The simplest and most potentially destructive of the action queries is the delete query. If you execute a delete query and forget to add a WHERE criterion, all the records in your table can disappear in an instant. To delete the records for the last
half of 1994 from the tblOrders table, use the following statement:
DELETE FROM tblOrders WHERE [OrderDate] Between #7/1/94# And #12/31/94#;
You now can safely verify that the DELETE FROM tblOrders statement without the WHERE clause does indeed delete all of the records in the table.

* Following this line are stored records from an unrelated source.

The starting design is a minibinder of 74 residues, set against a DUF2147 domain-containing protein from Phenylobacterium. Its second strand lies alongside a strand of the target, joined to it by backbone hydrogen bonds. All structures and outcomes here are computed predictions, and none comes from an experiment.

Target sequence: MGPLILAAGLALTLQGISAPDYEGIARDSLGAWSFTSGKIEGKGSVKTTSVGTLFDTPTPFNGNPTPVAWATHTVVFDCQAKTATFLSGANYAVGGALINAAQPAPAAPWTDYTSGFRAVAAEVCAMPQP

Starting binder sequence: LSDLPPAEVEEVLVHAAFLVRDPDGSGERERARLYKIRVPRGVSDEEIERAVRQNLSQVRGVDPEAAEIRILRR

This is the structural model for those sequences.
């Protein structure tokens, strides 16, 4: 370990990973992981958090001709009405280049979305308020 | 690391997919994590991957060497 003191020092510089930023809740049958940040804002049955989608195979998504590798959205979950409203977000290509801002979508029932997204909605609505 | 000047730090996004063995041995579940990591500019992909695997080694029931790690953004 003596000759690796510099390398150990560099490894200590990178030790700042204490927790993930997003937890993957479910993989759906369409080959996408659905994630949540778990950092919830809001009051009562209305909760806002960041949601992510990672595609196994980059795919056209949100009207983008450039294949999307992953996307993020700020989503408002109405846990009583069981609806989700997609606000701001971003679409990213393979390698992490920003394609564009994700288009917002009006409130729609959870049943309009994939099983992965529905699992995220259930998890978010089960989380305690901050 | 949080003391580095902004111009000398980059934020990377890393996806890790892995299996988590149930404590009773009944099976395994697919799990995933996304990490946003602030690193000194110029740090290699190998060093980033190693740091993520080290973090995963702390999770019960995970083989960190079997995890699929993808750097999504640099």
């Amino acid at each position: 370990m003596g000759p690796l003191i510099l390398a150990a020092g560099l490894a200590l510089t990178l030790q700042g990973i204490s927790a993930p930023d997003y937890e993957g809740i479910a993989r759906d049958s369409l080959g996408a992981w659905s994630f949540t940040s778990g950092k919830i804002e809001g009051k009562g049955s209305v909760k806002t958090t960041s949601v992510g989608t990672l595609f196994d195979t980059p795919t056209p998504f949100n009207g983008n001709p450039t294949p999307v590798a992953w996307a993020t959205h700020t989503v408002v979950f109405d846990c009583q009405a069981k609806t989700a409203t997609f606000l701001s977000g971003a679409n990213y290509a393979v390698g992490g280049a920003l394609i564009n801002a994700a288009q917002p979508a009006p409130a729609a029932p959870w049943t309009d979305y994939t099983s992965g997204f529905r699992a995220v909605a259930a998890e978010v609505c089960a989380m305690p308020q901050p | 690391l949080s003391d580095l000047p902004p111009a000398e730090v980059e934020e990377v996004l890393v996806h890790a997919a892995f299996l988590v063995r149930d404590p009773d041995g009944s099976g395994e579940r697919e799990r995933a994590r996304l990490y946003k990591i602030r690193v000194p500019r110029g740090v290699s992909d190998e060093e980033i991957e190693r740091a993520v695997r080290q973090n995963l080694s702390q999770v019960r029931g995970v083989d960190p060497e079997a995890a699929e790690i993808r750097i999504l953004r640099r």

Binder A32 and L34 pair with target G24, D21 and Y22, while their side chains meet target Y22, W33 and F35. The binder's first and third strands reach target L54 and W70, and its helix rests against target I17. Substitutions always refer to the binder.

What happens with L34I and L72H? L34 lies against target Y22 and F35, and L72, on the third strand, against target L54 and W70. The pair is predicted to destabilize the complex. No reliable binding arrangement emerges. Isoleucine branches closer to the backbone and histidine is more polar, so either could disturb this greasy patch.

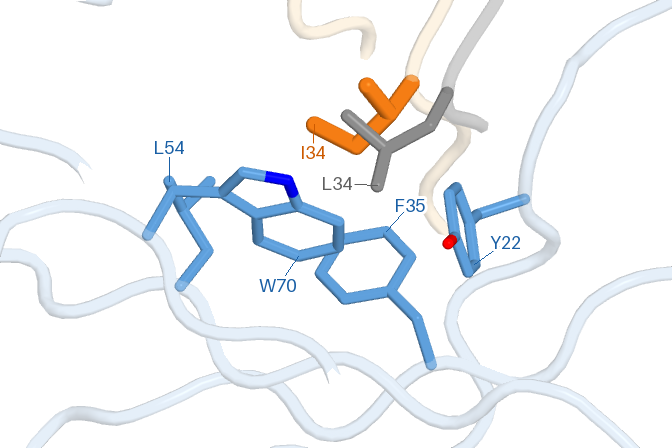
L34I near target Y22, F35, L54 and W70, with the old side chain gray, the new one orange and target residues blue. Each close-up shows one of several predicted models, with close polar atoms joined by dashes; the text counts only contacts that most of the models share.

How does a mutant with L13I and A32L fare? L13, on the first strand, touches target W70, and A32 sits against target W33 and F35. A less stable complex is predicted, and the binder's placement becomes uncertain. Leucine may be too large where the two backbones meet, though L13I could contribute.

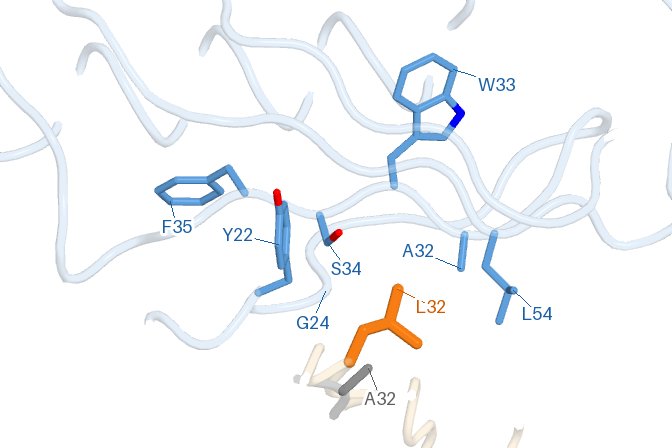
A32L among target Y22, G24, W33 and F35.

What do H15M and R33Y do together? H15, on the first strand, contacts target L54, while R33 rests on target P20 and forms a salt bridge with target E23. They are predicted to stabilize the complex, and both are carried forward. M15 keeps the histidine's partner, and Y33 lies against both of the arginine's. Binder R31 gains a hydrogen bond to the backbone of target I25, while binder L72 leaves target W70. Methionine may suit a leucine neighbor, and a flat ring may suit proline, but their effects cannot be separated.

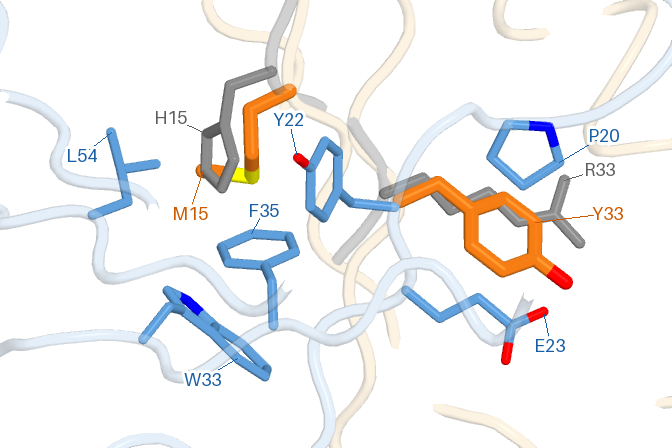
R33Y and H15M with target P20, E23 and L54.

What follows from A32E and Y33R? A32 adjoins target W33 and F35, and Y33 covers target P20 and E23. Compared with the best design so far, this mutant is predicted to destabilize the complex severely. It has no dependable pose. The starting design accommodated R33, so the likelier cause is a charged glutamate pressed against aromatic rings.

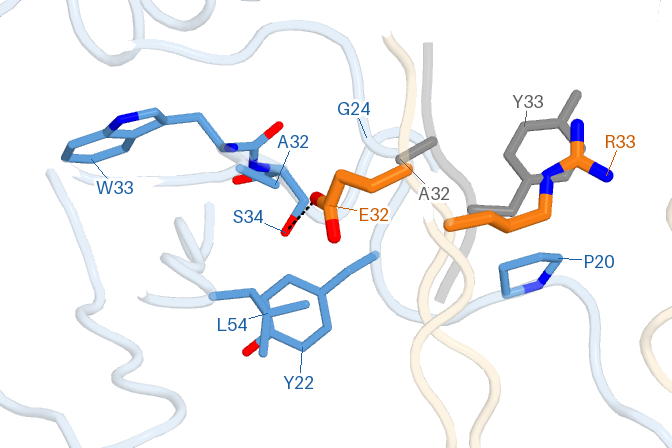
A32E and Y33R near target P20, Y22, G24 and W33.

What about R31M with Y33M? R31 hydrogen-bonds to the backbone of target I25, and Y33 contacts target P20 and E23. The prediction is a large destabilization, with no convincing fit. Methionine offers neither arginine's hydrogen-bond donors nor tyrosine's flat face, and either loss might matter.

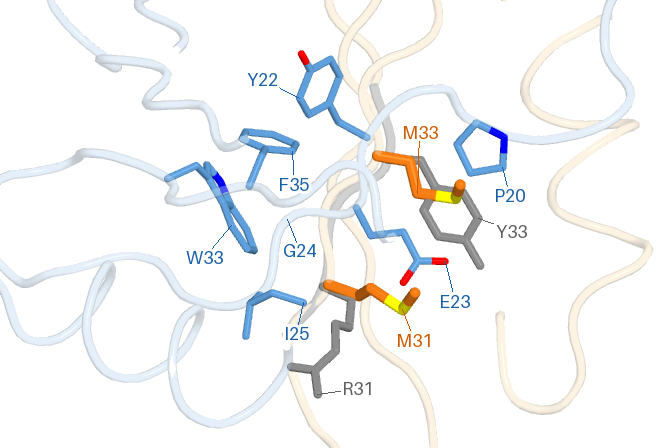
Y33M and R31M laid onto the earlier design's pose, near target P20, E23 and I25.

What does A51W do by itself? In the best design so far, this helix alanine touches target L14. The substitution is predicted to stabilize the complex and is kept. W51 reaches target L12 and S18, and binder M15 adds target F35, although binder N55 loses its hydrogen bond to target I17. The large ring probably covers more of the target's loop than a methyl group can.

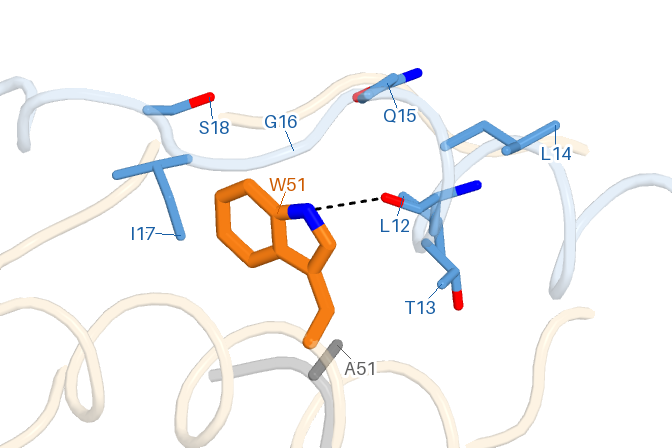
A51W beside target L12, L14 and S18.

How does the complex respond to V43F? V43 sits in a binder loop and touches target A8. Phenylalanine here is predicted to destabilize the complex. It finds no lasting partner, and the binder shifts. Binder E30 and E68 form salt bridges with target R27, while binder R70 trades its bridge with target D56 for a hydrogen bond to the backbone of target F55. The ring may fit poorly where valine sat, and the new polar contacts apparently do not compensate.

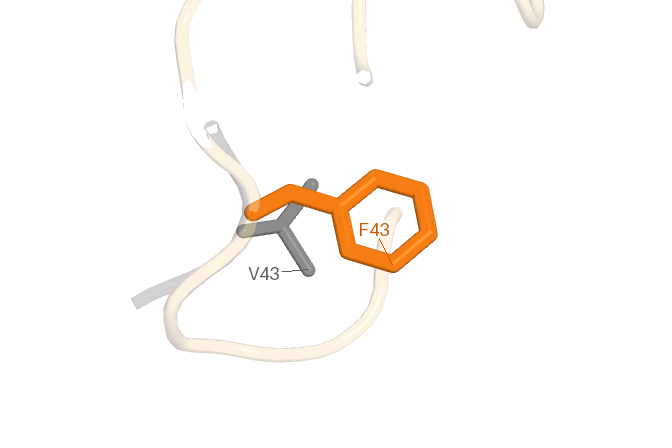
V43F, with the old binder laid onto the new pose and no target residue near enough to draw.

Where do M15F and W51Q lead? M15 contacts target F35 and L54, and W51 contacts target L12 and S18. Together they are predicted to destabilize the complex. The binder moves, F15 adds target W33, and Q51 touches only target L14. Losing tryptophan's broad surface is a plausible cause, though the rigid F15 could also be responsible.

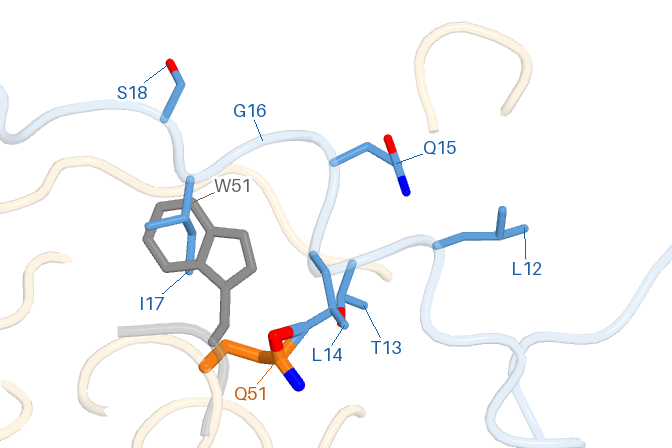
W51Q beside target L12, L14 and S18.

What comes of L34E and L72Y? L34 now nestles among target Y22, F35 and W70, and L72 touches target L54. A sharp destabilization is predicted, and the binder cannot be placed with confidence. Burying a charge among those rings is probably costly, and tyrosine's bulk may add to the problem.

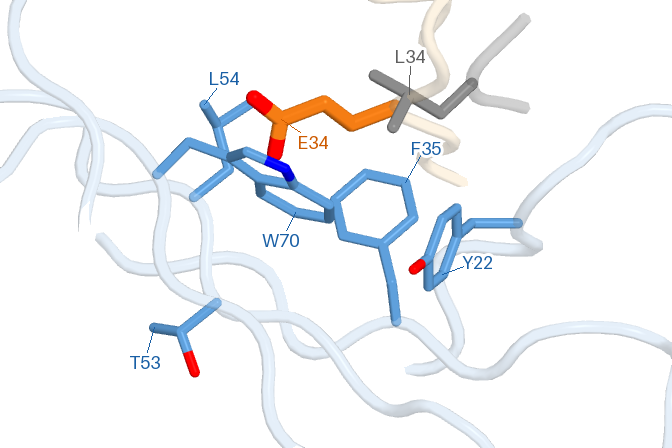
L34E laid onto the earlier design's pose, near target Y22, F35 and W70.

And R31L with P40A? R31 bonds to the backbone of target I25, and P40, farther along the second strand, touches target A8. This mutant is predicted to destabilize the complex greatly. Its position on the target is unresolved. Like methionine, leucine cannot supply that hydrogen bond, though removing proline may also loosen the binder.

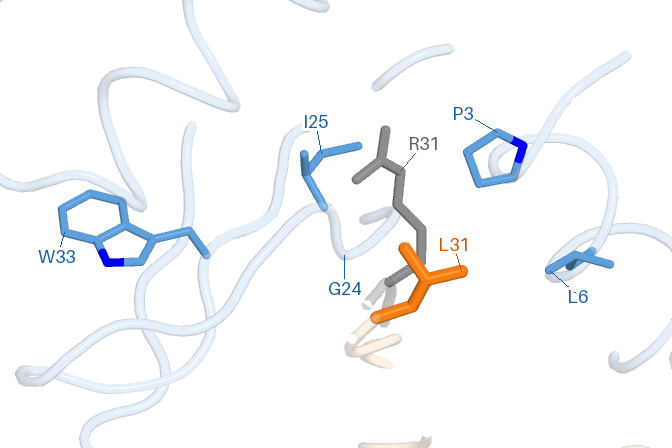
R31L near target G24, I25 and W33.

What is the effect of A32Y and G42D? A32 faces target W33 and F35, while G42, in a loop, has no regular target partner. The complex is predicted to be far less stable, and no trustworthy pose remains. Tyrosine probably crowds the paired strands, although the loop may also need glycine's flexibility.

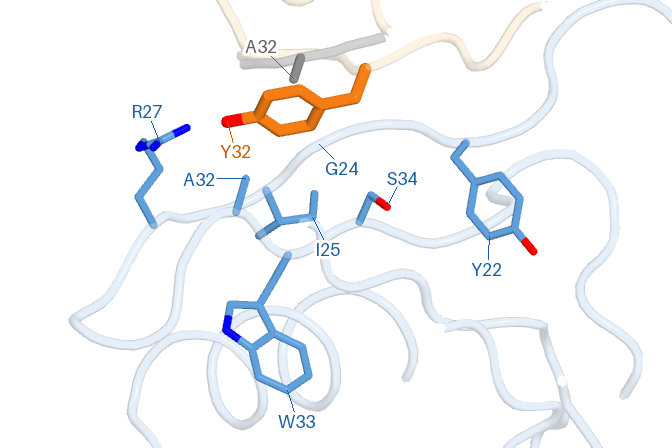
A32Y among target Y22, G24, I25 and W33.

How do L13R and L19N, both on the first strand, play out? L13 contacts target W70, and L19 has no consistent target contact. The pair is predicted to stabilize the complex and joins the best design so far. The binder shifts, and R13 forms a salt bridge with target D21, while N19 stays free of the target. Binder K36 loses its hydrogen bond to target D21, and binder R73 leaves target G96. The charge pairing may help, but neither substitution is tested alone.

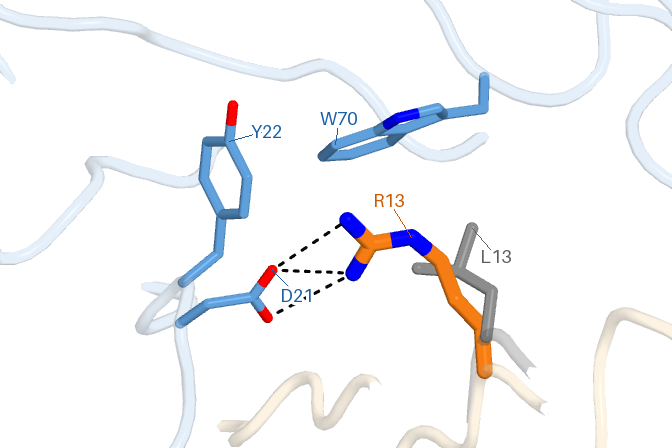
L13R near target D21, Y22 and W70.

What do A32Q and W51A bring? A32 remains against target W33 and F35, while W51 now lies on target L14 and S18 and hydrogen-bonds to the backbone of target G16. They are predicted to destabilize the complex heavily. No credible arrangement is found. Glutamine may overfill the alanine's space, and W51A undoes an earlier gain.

This chapter demonstrated how to use the Jet SQL TRANSFORM and PIVOT keywords to create crosstab queries and the syntax necessary to implement action queries with SQL statements. Crosstab queries are one of the most commonly used forms of SELECT
queries in Visual Basic decision-support applications. More extensive use of crosstab queries is made in the next chapter, "Designing a Decision-Support Front-End," and in Chapter 10, "Graphing Summary Data Created with Crosstab
Queries." Using action queries to create and update tables often can save you from writing a substantial amount of Visual Basic code.
Part II of Database Developer's Guide with Visual Basic 4 ends with this chapter. At this point, you have the background you need in database design and the use of both ANSI and Jet SQL to develop meaningful database applications. The chapters
in Part III, "An Introduction to Database Front-End Design," show you how to design applications to display and print the information you extract from databases with SQL SELECT queries.